Directions: Note each line in the data below that holds "bacterial", and copy it.
○ ○ ○ ○
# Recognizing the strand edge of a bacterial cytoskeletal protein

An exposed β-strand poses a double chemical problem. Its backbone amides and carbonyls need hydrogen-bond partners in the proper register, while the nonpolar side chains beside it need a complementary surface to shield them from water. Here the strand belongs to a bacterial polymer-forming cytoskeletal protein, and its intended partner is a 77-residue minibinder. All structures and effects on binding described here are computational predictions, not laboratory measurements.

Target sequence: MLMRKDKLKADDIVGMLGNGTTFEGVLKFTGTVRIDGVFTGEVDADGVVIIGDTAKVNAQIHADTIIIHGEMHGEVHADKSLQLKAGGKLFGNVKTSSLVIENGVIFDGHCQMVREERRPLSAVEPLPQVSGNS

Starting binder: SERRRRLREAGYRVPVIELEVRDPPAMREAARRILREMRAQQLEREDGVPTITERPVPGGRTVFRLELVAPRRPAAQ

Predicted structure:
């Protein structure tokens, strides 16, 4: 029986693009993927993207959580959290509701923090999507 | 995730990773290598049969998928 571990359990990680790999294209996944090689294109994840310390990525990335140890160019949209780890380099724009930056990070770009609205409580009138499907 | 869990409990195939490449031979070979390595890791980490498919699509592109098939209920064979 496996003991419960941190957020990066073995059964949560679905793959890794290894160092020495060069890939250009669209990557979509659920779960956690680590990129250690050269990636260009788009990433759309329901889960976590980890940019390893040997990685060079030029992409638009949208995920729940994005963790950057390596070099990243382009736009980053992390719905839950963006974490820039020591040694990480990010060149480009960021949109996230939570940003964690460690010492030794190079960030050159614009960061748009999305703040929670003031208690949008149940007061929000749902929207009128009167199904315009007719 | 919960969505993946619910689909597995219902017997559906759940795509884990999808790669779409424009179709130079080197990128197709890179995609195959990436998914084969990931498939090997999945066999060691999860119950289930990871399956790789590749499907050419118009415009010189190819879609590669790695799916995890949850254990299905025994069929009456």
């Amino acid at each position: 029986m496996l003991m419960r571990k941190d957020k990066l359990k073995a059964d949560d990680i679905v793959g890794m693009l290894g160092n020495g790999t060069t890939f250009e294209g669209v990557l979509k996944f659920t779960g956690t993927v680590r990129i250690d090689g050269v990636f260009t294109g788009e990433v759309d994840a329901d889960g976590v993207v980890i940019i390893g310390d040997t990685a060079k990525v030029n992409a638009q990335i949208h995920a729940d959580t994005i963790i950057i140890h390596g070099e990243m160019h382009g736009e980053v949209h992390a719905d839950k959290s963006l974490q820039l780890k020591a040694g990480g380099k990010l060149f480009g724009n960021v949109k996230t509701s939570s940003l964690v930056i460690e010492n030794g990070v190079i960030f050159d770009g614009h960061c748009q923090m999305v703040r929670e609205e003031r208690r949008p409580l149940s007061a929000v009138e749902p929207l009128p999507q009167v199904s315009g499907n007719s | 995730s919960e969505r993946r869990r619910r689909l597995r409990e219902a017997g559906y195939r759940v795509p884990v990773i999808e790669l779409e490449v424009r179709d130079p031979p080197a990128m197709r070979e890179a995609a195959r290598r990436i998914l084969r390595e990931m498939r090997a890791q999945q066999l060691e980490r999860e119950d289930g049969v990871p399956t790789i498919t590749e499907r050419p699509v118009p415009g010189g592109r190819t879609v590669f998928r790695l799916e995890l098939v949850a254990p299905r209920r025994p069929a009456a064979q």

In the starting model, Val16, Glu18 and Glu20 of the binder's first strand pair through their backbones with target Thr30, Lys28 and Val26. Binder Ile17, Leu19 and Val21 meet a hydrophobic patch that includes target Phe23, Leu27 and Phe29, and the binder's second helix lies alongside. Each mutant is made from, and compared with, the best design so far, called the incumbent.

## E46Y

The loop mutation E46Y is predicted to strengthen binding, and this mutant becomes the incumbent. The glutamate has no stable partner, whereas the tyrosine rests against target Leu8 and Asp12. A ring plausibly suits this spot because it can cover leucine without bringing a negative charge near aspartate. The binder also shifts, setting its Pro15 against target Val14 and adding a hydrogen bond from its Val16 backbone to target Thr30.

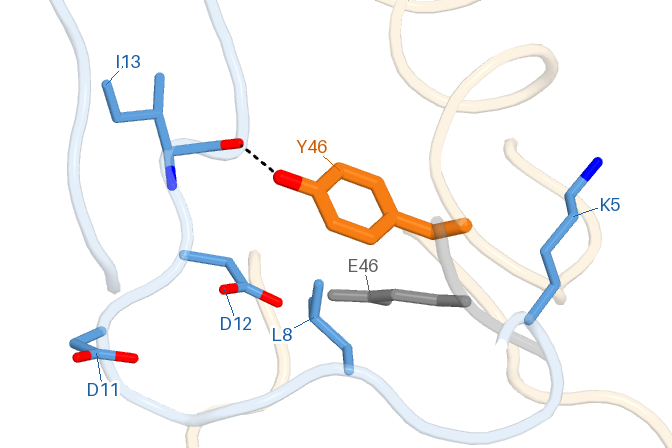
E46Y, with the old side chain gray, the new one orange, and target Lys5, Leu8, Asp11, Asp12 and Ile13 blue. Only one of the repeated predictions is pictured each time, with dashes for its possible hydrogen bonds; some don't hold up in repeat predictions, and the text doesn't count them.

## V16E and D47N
○ ○ ○ ○
Answer for this exercise:
# Recognizing the strand edge of a bacterial cytoskeletal protein
An exposed β-strand poses a double chemical problem. Its backbone amides and carbonyls need hydrogen-bond partners in the proper register, while the nonpolar side chains beside it need a complementary surface to shield them from water. Here the strand belongs to a bacterial polymer-forming cytoskeletal protein, and its intended partner is a 77-residue minibinder. All structures and effects on binding described here are computational predictions, not laboratory measurements.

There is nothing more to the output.